[Exercise]
Your copy should start at the line with "Tyrosine 53 to glutamine, shown" and end at the line with "Alanine 38, in" in the data below. Transcribe only those lines, exactly, pictures excluded.

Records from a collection
____

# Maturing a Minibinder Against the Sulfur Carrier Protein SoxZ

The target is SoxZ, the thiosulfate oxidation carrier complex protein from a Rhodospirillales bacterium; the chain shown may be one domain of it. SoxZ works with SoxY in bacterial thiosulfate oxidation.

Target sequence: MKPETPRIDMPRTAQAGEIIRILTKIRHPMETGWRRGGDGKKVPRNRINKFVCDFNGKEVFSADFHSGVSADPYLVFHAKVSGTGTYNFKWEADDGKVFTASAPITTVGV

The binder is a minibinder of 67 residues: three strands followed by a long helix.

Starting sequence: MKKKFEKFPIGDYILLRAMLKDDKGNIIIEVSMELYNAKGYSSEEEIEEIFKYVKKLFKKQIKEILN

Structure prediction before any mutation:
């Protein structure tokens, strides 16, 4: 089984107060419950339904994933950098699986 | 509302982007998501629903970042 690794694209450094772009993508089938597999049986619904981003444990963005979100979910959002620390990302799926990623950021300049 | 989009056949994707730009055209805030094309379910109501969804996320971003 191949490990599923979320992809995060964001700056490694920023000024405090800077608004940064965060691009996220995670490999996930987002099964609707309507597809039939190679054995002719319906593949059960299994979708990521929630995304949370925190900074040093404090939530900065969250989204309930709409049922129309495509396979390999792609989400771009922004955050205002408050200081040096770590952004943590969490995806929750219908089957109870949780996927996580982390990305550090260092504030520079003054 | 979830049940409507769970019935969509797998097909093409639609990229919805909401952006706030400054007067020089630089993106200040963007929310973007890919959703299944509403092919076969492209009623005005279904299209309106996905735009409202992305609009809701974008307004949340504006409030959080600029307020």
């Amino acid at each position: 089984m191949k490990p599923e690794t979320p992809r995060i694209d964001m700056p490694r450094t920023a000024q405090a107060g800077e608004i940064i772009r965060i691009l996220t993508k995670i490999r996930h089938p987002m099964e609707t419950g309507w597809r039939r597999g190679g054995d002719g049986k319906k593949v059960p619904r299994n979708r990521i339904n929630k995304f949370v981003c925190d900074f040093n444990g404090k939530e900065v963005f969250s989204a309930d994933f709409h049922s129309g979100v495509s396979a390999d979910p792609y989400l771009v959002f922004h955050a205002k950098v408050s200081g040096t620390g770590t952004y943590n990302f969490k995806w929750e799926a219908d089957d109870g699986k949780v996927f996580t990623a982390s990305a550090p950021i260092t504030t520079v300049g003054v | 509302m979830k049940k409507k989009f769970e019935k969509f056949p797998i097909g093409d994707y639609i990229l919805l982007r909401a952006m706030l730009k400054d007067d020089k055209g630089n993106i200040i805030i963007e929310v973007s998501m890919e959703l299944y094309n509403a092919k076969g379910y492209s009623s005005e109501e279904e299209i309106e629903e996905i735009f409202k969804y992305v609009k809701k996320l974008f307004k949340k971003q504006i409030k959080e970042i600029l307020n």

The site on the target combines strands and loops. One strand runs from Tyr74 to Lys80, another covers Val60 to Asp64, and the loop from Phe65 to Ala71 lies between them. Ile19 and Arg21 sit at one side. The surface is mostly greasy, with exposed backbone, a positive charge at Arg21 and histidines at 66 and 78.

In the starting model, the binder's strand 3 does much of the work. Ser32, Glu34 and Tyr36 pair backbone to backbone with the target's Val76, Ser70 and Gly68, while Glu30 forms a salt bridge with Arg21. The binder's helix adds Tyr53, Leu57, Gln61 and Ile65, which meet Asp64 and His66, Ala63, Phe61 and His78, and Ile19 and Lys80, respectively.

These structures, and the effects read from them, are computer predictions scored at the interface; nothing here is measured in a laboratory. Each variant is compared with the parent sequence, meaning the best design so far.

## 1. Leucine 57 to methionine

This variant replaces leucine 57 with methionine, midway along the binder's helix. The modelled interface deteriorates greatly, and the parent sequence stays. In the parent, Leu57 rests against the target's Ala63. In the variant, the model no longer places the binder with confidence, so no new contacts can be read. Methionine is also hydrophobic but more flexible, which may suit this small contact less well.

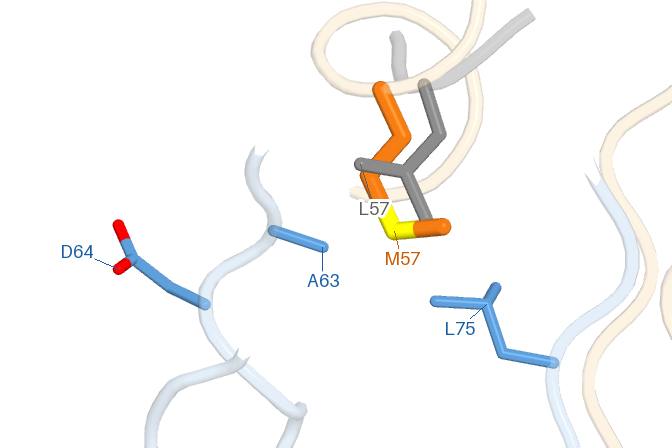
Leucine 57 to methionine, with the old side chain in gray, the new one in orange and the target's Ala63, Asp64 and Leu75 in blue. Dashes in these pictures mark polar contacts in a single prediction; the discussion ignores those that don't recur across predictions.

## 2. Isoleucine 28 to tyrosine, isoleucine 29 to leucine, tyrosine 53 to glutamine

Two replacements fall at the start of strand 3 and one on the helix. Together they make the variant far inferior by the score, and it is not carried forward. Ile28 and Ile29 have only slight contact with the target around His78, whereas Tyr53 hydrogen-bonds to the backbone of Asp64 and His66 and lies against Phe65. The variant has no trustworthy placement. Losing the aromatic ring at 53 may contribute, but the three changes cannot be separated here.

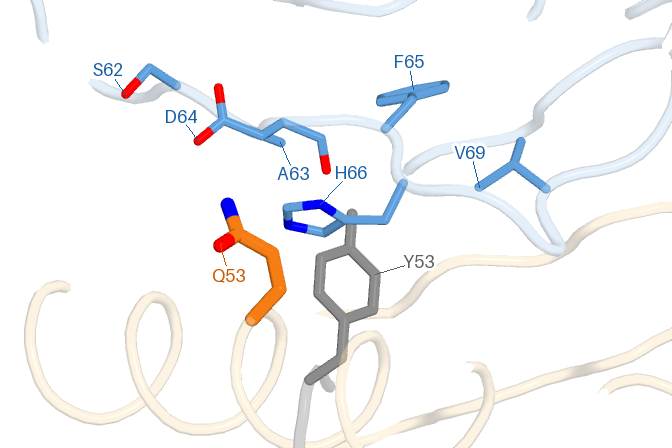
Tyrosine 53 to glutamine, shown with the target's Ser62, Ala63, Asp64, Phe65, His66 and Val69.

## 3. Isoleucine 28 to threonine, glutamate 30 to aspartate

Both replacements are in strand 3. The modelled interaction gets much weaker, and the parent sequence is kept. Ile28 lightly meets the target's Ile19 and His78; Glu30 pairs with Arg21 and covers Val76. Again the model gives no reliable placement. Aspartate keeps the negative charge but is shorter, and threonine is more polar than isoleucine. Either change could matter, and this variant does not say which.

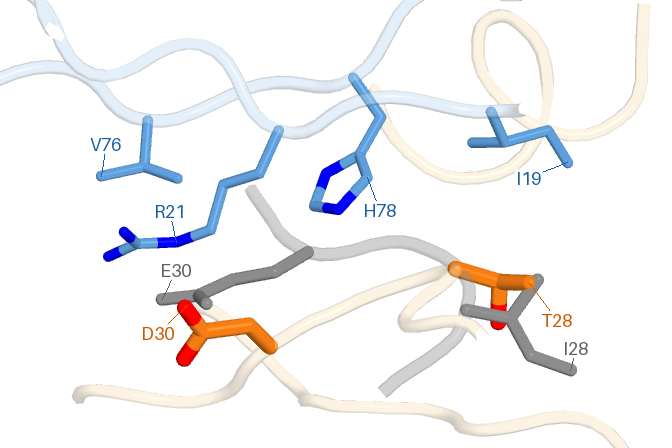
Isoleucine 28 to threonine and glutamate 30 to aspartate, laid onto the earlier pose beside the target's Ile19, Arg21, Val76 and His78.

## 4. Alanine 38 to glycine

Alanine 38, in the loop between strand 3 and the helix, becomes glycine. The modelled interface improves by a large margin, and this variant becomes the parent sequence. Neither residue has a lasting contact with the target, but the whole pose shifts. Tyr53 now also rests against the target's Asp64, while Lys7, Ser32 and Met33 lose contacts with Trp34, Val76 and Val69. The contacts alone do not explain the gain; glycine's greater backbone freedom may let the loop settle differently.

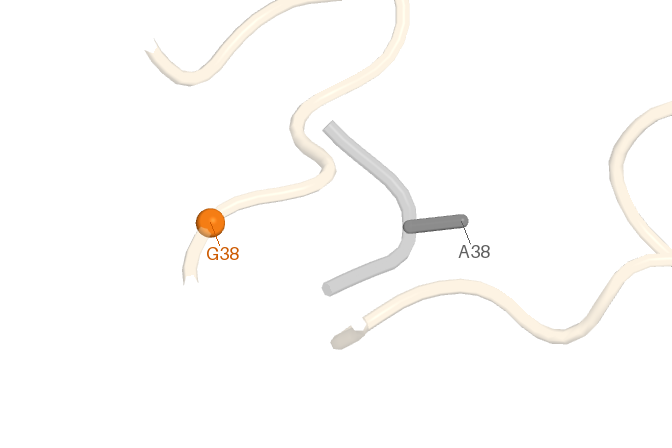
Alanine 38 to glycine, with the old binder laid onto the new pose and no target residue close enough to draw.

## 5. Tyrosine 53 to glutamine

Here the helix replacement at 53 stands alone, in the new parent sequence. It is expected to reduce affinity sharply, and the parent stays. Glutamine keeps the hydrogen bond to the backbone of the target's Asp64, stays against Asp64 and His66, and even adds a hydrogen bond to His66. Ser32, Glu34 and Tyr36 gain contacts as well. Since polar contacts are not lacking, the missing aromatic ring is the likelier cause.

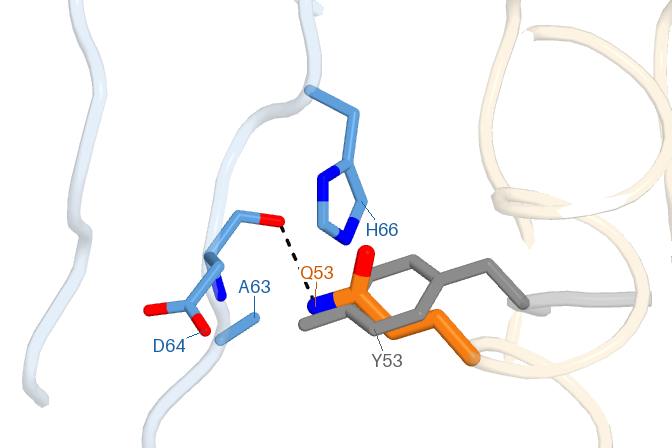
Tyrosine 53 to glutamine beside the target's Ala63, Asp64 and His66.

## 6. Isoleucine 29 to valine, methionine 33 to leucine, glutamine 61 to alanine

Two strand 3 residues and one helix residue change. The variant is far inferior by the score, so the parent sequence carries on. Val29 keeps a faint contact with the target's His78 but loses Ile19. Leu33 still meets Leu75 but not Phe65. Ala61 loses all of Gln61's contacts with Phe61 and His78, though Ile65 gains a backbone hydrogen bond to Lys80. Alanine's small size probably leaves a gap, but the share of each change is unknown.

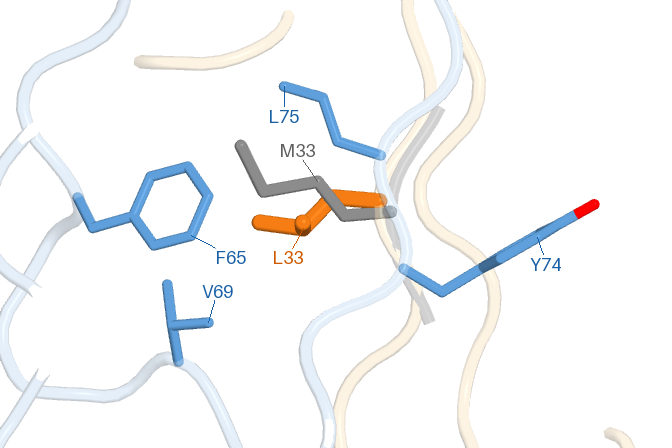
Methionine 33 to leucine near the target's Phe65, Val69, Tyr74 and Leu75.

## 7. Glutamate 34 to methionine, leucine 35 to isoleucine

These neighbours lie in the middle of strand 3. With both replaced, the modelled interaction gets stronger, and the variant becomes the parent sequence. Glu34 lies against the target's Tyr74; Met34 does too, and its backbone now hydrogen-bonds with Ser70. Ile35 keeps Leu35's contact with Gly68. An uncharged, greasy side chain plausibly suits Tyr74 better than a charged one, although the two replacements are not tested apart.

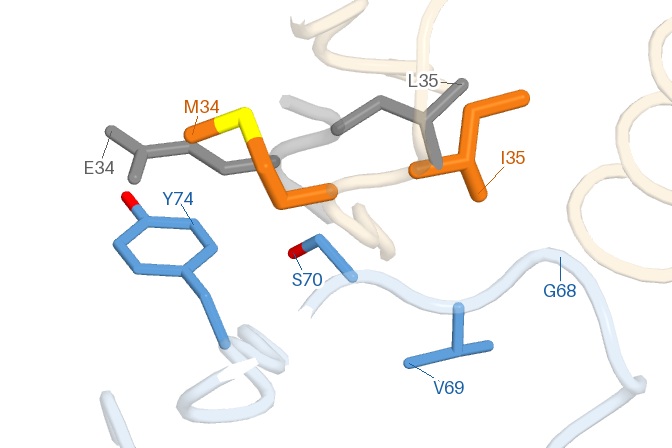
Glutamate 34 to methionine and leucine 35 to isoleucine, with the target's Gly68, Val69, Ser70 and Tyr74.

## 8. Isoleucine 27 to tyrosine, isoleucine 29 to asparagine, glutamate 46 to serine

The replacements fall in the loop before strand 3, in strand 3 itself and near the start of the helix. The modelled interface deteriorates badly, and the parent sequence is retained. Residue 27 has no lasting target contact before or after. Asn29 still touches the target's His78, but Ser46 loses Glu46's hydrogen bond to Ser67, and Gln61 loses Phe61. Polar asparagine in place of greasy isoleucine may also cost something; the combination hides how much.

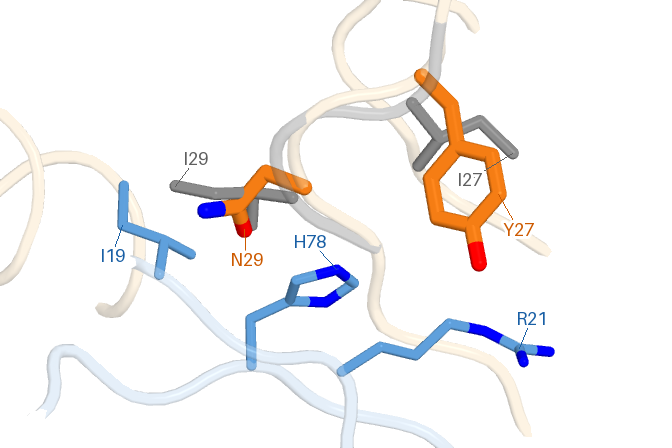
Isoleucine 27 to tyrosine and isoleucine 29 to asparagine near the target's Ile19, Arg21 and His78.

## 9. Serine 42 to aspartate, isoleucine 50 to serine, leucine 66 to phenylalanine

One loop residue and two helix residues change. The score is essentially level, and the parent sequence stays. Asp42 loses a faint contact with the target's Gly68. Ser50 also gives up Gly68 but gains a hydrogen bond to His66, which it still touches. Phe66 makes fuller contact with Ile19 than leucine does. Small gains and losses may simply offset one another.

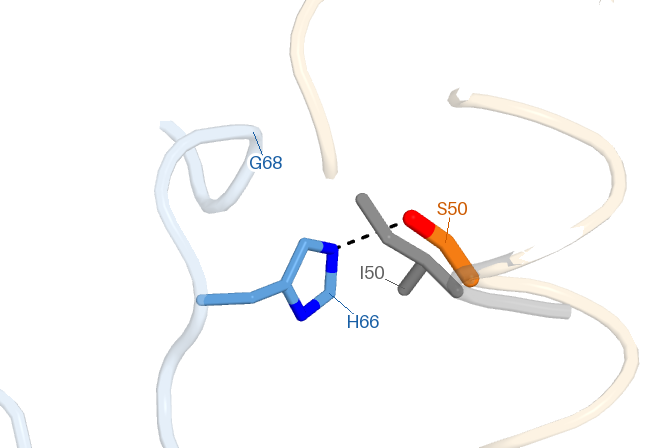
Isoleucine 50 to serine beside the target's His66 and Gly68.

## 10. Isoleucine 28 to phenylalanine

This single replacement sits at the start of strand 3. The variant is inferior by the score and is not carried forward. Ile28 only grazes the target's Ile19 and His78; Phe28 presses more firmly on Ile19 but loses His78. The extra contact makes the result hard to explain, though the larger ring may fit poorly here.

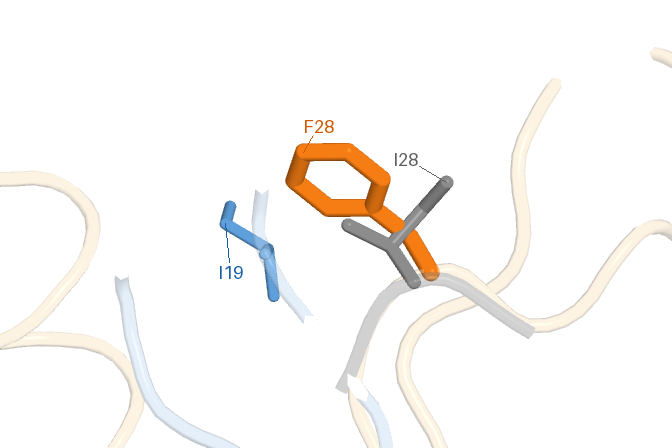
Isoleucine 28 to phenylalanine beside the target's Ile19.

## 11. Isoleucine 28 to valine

____

[Result of this exercise]
Tyrosine 53 to glutamine, shown with the target's Ser62, Ala63, Asp64, Phe65, His66 and Val69.

## 3. Isoleucine 28 to threonine, glutamate 30 to aspartate

Both replacements are in strand 3. The modelled interaction gets much weaker, and the parent sequence is kept. Ile28 lightly meets the target's Ile19 and His78; Glu30 pairs with Arg21 and covers Val76. Again the model gives no reliable placement. Aspartate keeps the negative charge but is shorter, and threonine is more polar than isoleucine. Either change could matter, and this variant does not say which.

Isoleucine 28 to threonine and glutamate 30 to aspartate, laid onto the earlier pose beside the target's Ile19, Arg21, Val76 and His78.

## 4. Alanine 38 to glycine

Alanine 38, in the loop between strand 3 and the helix, becomes glycine. The modelled interface improves by a large margin, and this variant becomes the parent sequence. Neither residue has a lasting contact with the target, but the whole pose shifts. Tyr53 now also rests against the target's Asp64, while Lys7, Ser32 and Met33 lose contacts with Trp34, Val76 and Val69. The contacts alone do not explain the gain; glycine's greater backbone freedom may let the loop settle differently.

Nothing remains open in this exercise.